DIRECTIONS FOR THIS TASK
Among the records, which lines include "monooxygenase"? List them.

━━━ DATASET EXTRACT ━━━

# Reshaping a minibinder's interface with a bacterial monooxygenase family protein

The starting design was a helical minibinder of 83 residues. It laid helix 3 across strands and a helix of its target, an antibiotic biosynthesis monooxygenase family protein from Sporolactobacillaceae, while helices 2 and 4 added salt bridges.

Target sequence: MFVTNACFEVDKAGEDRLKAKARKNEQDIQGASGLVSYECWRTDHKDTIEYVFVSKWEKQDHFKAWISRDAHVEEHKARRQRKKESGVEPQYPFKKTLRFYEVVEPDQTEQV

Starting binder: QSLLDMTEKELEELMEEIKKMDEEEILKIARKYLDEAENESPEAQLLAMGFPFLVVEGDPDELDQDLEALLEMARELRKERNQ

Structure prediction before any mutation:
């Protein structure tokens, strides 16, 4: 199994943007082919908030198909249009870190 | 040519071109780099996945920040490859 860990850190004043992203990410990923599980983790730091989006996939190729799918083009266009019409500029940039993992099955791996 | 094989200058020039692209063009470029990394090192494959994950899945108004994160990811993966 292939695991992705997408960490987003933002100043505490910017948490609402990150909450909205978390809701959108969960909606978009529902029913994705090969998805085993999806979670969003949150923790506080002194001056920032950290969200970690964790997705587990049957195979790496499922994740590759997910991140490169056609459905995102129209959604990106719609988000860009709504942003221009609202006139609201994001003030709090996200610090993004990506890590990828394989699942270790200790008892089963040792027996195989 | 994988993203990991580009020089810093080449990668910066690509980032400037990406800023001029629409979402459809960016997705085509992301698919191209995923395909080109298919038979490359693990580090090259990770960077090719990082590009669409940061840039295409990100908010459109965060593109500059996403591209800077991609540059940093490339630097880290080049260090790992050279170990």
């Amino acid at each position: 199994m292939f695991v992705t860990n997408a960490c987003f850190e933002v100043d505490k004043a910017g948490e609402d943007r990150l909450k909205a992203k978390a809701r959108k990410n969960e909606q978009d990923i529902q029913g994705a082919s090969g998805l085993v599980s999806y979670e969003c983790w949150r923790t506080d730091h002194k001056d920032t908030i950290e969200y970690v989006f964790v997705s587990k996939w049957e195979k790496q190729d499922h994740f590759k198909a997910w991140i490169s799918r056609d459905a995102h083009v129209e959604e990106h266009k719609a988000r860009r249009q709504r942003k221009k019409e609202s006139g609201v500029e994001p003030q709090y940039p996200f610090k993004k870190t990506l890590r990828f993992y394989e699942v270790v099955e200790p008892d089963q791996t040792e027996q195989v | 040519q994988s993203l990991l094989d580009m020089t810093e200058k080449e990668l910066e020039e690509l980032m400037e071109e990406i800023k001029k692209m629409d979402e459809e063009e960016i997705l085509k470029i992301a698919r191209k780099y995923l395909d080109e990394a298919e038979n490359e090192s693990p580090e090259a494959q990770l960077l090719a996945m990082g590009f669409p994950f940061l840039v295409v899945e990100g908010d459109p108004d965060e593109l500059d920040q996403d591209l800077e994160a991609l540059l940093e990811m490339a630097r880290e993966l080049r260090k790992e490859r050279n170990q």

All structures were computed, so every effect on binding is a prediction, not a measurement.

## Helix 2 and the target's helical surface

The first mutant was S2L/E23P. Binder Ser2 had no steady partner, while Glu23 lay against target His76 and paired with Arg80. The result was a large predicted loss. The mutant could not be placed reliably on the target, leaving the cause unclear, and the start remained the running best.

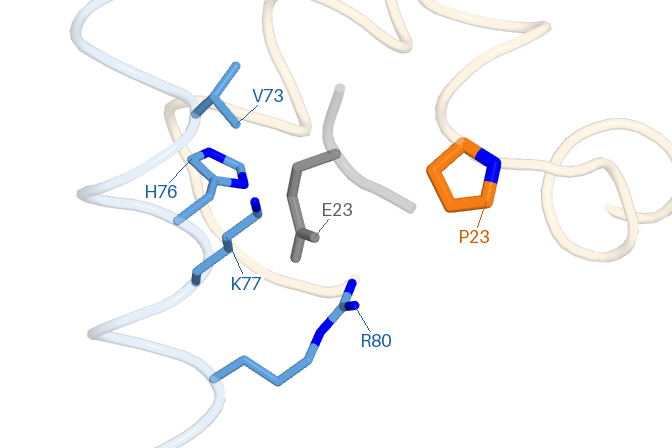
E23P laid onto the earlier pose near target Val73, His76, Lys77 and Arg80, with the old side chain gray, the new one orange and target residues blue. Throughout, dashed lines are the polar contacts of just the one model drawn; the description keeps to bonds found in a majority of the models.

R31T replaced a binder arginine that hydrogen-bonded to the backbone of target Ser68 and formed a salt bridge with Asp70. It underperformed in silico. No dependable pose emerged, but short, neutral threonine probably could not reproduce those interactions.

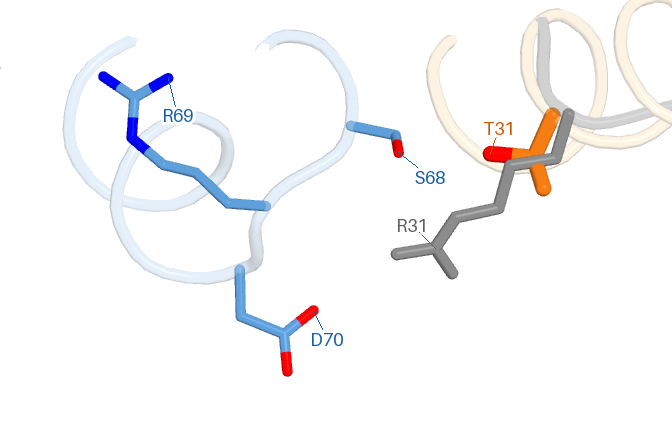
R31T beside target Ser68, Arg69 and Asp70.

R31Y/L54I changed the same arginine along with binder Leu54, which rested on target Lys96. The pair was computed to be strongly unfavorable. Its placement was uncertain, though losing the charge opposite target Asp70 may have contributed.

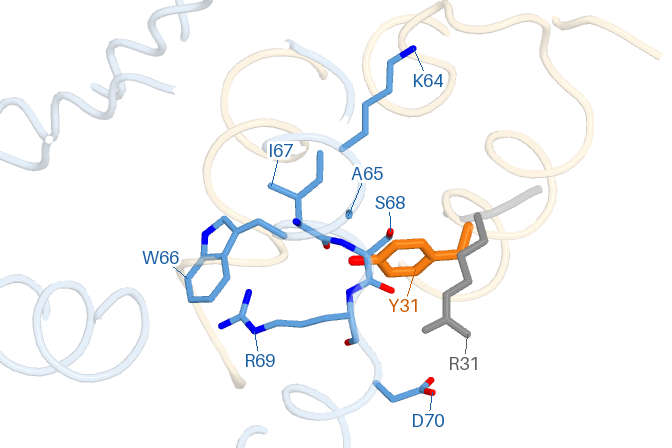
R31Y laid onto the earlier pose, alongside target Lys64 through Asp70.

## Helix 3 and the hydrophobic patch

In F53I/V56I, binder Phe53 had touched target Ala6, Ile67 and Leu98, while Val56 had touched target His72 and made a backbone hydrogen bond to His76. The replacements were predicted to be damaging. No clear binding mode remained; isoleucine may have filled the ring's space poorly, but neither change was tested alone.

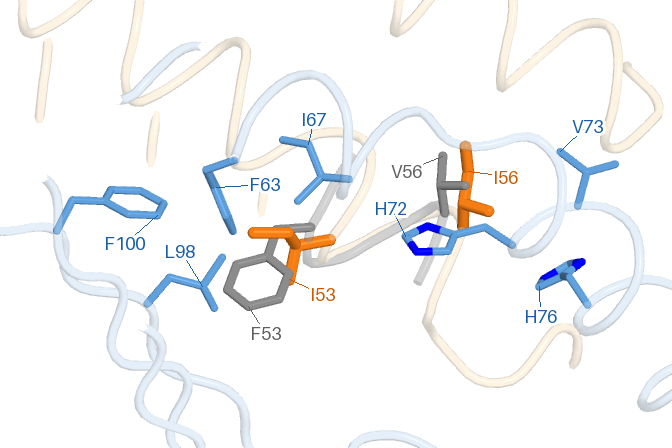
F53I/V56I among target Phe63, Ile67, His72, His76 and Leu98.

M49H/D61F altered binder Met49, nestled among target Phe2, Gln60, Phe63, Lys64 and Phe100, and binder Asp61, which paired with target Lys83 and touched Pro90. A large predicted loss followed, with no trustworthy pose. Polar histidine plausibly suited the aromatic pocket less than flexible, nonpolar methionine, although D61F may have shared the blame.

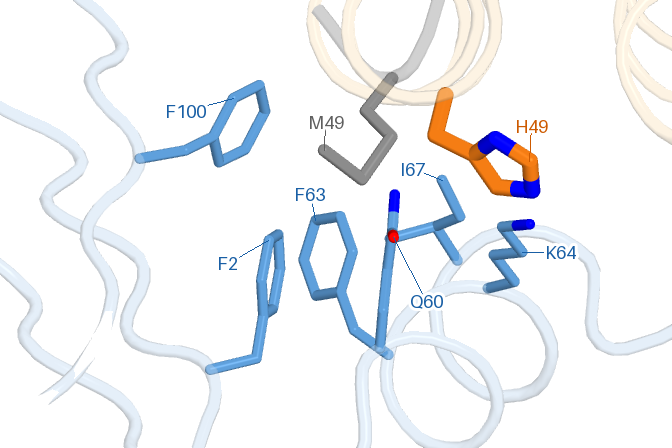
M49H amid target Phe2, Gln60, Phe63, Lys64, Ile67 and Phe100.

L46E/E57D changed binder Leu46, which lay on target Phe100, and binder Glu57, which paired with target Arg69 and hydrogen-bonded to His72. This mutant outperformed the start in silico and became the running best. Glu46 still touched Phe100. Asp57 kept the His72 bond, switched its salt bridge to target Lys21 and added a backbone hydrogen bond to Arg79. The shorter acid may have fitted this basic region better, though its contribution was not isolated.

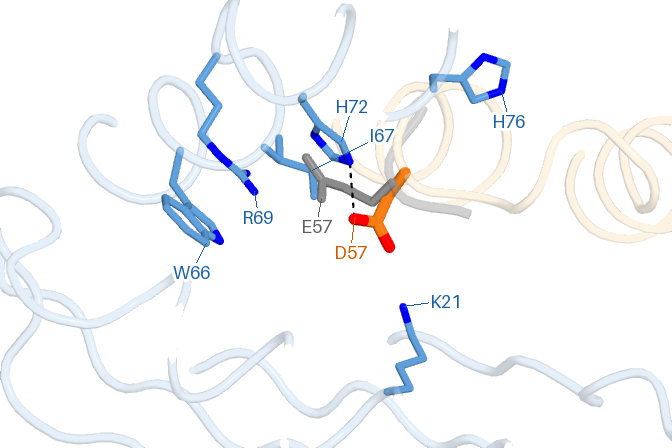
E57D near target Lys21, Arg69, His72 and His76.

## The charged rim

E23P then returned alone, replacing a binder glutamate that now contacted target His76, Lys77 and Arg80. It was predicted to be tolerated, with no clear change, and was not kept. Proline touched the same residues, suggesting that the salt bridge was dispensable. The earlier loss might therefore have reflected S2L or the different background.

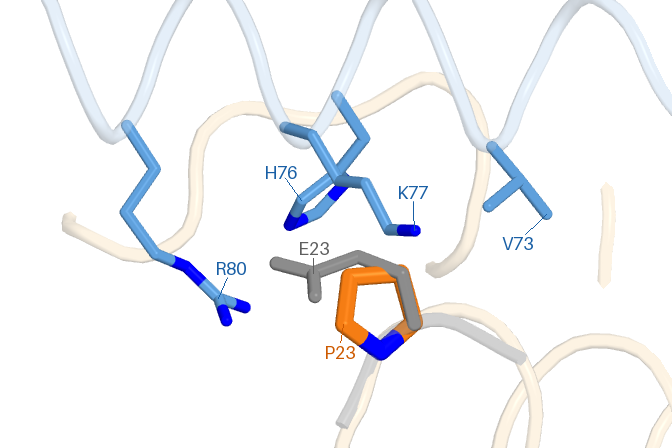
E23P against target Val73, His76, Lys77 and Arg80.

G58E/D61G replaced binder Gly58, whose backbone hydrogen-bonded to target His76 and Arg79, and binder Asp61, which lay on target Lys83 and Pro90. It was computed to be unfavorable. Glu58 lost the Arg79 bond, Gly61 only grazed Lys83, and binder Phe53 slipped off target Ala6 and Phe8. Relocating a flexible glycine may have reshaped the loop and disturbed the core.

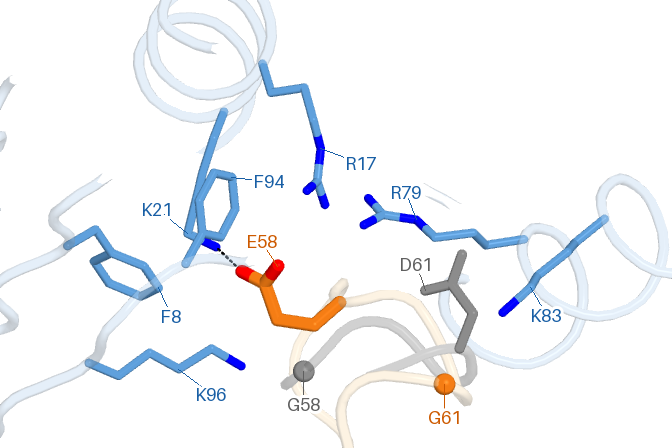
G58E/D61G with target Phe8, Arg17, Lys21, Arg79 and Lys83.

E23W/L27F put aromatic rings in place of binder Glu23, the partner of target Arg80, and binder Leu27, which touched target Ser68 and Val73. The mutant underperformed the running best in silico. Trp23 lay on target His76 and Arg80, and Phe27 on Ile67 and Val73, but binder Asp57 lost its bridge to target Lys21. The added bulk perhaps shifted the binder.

━━━

OUTPUT OF THE EXERCISE
# Reshaping a minibinder's interface with a bacterial monooxygenase family protein
The starting design was a helical minibinder of 83 residues. It laid helix 3 across strands and a helix of its target, an antibiotic biosynthesis monooxygenase family protein from Sporolactobacillaceae, while helices 2 and 4 added salt bridges.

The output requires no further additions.